Exports increased by 5.4 percent in the first eight months of 2013 to €18.28 billion but, if you exclude petroleum products, the figures are much less impressive - an overall drop of 2.6 percent worth €293.8 million. Imports have also fallen by an additional €1.6 billion in 2013 compared to 2012.

Although an export surplus has long been a key target for the European Commission and Greece, it does not necessarily translate into a boon for the economy. Anaemic exports alongside declining consumption is a recipe for a spiral of deflation rather than growth.

Earlier this week Antonis Samaras' coalition government conceded defeat on plans to introduce a mandatory €25 fee for hospital admission after it became clear that junior coalition partner Pasok would not support the measure.

The collapse of the tax demonstrates not only that public tolerance for austerity measures is thin but also the weakness of the government in parliament. It also means that the government will have to cook up a new measure to bring in the estimated €40 million that the hospital tax would have brought into Greece's coffers.

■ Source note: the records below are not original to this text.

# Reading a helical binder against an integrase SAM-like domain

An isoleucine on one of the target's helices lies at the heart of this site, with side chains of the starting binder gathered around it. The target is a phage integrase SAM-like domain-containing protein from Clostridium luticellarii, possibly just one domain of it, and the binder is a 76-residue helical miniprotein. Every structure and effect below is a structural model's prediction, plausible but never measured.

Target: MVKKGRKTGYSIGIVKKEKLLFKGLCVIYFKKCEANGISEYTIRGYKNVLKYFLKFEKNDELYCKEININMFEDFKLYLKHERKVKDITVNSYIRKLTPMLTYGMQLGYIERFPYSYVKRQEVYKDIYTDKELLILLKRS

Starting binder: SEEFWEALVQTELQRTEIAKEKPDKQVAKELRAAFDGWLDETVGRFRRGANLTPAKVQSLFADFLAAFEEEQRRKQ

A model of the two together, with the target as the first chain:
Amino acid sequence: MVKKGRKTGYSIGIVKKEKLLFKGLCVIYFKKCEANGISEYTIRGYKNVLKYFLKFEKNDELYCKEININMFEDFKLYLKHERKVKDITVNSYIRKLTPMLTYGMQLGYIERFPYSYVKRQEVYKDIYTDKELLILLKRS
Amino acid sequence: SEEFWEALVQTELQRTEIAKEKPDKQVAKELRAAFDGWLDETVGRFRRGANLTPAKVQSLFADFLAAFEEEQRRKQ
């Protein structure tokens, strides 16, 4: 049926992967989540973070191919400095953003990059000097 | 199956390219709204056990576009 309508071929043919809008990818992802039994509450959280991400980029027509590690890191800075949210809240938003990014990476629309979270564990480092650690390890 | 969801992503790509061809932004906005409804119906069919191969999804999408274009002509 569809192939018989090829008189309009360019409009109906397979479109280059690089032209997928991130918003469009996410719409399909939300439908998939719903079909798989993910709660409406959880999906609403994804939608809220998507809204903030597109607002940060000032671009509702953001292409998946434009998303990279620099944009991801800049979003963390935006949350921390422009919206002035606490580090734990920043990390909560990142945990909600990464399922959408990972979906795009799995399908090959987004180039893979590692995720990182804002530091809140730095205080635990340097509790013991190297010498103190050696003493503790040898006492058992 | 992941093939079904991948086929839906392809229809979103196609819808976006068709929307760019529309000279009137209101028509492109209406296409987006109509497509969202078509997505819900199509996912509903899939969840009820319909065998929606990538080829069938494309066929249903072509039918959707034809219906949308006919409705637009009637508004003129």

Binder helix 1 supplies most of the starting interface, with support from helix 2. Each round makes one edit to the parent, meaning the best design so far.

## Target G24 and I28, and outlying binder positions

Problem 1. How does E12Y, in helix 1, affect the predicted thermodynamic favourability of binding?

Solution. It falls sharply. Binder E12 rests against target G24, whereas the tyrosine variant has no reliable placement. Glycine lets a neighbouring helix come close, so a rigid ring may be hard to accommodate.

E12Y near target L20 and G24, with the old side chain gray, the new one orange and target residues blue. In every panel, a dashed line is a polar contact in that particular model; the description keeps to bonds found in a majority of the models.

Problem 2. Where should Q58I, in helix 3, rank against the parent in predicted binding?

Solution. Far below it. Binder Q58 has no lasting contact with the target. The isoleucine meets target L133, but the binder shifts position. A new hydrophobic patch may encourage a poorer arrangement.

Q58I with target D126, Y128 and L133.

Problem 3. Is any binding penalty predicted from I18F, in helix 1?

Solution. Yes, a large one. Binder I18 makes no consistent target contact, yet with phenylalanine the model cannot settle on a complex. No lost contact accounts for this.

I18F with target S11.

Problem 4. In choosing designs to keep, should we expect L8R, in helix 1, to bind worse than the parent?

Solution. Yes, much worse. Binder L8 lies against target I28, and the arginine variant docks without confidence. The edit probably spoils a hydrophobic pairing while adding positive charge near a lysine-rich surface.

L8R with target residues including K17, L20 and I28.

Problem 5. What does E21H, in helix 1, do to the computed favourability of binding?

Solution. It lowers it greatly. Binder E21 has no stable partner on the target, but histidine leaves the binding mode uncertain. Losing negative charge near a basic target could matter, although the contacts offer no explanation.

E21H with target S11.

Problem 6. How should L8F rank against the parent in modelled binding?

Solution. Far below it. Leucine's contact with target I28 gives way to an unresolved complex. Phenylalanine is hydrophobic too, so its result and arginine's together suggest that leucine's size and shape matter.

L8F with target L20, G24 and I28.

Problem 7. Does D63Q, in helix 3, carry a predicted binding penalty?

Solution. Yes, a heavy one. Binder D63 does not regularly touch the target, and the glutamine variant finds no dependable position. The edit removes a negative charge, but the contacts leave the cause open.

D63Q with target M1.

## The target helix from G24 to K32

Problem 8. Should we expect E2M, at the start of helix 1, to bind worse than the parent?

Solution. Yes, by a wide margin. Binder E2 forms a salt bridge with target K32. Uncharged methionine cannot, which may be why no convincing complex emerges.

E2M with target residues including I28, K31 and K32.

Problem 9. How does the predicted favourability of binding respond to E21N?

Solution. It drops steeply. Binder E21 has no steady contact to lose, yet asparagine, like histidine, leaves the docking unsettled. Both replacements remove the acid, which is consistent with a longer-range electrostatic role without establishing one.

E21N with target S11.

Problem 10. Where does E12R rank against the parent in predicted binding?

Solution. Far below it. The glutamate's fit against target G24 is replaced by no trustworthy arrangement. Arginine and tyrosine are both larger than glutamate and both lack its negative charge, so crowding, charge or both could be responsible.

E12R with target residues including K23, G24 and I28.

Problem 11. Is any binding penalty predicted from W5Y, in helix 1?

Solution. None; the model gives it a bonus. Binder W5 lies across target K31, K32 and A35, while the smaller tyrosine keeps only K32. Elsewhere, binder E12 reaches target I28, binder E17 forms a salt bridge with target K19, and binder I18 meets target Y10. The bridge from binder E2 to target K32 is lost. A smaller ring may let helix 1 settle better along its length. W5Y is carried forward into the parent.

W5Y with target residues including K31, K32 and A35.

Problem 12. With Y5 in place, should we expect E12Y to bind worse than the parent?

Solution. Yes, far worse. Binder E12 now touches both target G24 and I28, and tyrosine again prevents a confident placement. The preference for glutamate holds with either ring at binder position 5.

The country is also still hamstrung by its tax collection regime which is one of the most abused in the EU. At 35 percent of GDP, Greece has one of the lowest tax revenue ratios in the EU. Meanwhile, government officials say that the country's 1,500 biggest tax dodgers owe around €13 billion in unpaid tax.

"We are trying hard to change the culture of tax avoidance and evasion," says Stournaras, adding that the government has "closed many loopholes..and are now ahead of our revenue targets."

But the minister is sanguine about the progress of the country's bailout programme.

When the government finally reaches agreement with its creditors on the next tranche of its bailout it will start discussions on how to plug an estimated €11 billion gap in the country's finances over the next year.

He seems not to be in a particular hurry.

"We want to see the stress tests on [European] banks to be concluded before doing anything else," he says.

Both Stournaras and deputy prime minister and foreign minister Evangelos Venizelos insist that Greece will not request a further haircut to its private debts.

But they accept that a solution will have to be found in the coming months. Stournaras would prefer a cut to the interest rates on Greece's bailout loans rather than more loans themselves, although both he and Venizelos were at pains not to close the door to further loans from the 'Troika' of international lenders.

"Markets are more interested in seeing the annual financing needs being reduced," he says.

They also hope to make tentative steps to go back to the financial markets in 2014, with a 5-year bond issue in the second half of the year - a symbolically huge step which indicates how far interest rates on Greek bonds have fallen over the past year.

With its relics of Ancient Greece, Athens has one of Europe's most inspiring sky lines. The Acropolis looks out over the city while the Greek parliament and ministries are within short walking distance of the Temple of Zeus.

The worst of the Greek crisis is probably over. But its recovery will need more heroism still.

Meanwhile, yields on 10 year bonds have fallen from over 30 percent to under 8 percent in two years.